Colony-formation assay

In total, 700 cells of the indicated cell lines were seeded in triplicate and allowed to attach to the plate. Then, the cells were treated as indicated for 36 h with indicated compounds. Surviving colonies were then maintained in drug-free media for 7 days; the media was refreshed every two days. At the endpoint, the colonies were stained with crystal violet solution (cat# V5265, Sigma) for 20 min. After imaging the plates, the colonies were dissolved in 10% acetic acid and OD read at 590 nm.

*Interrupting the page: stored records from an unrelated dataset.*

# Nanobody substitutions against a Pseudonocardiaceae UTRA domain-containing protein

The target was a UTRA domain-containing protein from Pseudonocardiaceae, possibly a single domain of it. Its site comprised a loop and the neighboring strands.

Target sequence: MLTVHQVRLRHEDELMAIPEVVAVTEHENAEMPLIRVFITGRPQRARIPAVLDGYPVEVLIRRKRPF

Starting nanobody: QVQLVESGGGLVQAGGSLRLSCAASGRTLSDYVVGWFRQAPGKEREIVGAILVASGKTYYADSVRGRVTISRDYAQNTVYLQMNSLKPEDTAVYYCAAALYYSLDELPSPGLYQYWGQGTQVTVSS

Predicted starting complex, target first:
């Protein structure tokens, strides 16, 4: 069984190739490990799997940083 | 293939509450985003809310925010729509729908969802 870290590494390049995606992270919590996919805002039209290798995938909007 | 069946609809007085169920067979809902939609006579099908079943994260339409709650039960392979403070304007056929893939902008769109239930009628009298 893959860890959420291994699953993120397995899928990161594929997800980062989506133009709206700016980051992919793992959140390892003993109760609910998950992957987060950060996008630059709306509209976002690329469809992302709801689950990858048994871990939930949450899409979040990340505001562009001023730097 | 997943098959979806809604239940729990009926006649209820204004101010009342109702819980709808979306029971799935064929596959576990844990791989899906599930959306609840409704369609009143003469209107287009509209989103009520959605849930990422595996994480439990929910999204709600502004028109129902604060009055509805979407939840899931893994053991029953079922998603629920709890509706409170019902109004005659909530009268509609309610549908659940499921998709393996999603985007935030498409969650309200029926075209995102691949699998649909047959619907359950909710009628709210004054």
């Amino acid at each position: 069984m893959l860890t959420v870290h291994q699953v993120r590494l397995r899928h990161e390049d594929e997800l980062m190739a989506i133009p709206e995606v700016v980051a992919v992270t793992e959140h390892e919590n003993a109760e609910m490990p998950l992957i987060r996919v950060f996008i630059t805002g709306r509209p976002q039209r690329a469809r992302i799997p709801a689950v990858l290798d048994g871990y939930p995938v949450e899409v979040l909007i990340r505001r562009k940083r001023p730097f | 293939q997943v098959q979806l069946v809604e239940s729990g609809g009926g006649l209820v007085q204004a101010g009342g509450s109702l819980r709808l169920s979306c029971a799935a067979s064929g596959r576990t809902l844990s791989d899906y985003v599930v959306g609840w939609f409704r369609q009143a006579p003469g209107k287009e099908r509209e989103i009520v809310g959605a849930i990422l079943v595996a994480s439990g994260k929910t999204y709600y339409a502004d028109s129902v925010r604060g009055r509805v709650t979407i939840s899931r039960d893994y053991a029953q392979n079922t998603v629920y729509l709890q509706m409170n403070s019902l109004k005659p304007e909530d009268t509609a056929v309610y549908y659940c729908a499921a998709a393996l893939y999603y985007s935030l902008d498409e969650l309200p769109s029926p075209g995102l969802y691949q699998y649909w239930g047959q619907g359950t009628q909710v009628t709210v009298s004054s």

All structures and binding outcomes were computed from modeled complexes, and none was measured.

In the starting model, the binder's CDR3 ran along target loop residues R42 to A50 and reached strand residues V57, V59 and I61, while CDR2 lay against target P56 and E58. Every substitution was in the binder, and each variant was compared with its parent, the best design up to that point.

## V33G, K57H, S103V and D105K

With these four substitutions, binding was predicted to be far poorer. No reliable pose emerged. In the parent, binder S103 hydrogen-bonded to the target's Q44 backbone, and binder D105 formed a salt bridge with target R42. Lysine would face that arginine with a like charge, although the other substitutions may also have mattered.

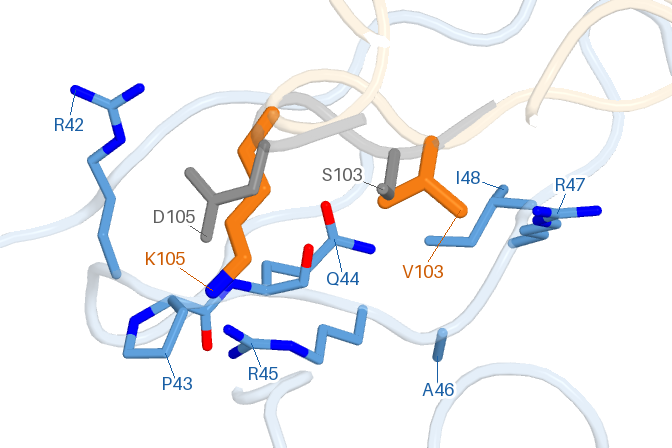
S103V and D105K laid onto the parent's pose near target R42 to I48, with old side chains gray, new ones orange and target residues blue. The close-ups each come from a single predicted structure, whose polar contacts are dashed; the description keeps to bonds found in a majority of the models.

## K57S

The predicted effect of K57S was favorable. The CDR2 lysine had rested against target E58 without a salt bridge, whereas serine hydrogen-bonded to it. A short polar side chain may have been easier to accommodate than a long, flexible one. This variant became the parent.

Samples and statistics analysis

Samples sizes were chosen to achieve a minimum of triplicates for all experiments. Seahorse outlier wells were removed if ≥3 timepoints fell outside the range of 2*IQR +/− upper/lower quartile, or the results were biologically impossible (e.g., maximal respiration being significantly below baseline). For assessment of statistical significance, ordinary one-way ANOVA with Dunnett’s multiple-comparison test or Welch’s unpaired 2-way t-test was used when appropriate and indicated. All statistical tests were performed using GraphPad Prism5 software where *p < 0.05, **p < 0.01, ***p < 0.001, and ****p < 0.0001.

Reporting summary

Further information on experimental design is available in the Nature Research Reporting Summary linked to this paper.